[Stored dataset items]
※

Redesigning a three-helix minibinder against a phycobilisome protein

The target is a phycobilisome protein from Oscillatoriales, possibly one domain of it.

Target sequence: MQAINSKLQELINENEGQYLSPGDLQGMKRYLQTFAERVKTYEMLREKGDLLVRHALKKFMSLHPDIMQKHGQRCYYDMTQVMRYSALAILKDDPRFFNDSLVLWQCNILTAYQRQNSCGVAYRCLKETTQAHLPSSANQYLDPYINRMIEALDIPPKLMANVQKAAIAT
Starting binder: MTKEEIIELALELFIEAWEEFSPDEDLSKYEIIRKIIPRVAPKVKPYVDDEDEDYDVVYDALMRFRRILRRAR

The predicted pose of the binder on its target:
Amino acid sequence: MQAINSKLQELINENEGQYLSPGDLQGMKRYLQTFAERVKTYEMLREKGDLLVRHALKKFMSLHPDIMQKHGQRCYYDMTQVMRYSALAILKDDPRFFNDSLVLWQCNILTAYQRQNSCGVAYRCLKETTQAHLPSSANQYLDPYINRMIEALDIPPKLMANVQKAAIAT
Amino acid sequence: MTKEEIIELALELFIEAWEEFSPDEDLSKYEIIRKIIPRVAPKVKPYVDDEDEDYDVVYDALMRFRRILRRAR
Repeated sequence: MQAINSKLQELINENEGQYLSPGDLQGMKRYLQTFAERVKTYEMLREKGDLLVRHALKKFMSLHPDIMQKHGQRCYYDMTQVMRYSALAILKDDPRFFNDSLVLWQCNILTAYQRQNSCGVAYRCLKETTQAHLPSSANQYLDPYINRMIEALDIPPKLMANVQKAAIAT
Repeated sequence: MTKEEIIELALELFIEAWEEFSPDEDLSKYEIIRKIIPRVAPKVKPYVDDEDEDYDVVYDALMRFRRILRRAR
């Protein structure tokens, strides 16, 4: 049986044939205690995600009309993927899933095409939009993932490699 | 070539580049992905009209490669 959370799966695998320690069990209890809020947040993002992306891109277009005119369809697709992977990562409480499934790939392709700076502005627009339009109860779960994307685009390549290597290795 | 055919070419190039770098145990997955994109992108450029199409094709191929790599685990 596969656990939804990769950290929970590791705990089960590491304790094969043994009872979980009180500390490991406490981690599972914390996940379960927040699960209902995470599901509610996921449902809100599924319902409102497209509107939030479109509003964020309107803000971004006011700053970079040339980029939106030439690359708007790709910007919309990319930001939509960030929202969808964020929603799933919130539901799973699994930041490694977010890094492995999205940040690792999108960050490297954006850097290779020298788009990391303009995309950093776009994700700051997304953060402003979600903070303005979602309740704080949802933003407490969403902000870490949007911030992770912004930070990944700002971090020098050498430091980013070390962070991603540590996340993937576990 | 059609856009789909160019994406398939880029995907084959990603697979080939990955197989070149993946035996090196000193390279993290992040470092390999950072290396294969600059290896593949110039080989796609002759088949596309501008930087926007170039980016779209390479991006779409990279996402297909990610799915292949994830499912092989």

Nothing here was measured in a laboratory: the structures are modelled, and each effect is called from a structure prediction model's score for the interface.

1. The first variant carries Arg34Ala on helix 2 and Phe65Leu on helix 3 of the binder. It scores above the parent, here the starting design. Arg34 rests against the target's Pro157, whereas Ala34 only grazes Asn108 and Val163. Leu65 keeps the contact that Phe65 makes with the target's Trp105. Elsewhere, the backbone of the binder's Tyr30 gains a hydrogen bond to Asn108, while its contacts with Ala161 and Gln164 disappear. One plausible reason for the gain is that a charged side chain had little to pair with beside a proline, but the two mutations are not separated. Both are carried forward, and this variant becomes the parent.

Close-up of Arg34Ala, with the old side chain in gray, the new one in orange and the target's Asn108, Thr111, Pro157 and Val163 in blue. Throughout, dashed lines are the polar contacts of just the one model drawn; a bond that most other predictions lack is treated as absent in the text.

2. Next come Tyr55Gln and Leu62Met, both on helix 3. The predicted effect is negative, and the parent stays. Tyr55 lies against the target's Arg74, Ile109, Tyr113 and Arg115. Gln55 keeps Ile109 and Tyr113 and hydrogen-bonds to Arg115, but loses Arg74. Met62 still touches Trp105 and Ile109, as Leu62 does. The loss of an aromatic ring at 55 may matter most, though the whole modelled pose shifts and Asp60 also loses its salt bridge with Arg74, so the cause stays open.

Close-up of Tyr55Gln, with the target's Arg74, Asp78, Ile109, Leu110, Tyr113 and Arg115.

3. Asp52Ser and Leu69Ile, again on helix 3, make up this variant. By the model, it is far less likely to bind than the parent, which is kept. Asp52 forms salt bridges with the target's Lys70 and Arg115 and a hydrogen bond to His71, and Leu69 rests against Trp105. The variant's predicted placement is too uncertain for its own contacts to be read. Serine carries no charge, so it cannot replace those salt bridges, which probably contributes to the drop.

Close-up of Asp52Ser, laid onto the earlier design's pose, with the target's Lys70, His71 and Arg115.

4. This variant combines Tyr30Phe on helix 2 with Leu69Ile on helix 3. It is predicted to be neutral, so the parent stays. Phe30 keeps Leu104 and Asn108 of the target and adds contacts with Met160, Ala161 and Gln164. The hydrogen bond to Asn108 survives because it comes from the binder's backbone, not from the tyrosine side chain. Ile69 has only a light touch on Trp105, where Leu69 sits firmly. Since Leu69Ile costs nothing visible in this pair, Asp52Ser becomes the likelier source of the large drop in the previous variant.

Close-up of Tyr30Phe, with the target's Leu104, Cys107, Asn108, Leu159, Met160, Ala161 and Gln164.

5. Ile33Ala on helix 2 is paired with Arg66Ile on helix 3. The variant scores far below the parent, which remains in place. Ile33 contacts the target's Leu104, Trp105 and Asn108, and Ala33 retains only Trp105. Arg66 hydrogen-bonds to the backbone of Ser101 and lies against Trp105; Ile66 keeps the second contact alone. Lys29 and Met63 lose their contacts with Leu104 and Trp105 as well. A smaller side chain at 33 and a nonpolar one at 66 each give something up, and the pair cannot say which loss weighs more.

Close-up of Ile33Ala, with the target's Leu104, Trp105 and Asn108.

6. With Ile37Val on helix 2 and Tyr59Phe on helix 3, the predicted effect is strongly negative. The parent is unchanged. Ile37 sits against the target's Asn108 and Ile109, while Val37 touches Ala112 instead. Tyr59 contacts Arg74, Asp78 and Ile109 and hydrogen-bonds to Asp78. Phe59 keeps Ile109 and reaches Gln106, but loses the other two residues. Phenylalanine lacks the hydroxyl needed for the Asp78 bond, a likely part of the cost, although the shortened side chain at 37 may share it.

※

● WORK TO COMPLETE: Every line in the records above that contains the word "phycobilisome" should be copied out.

● ANSWER BOX:
Redesigning a three-helix minibinder against a phycobilisome protein
The target is a phycobilisome protein from Oscillatoriales, possibly one domain of it.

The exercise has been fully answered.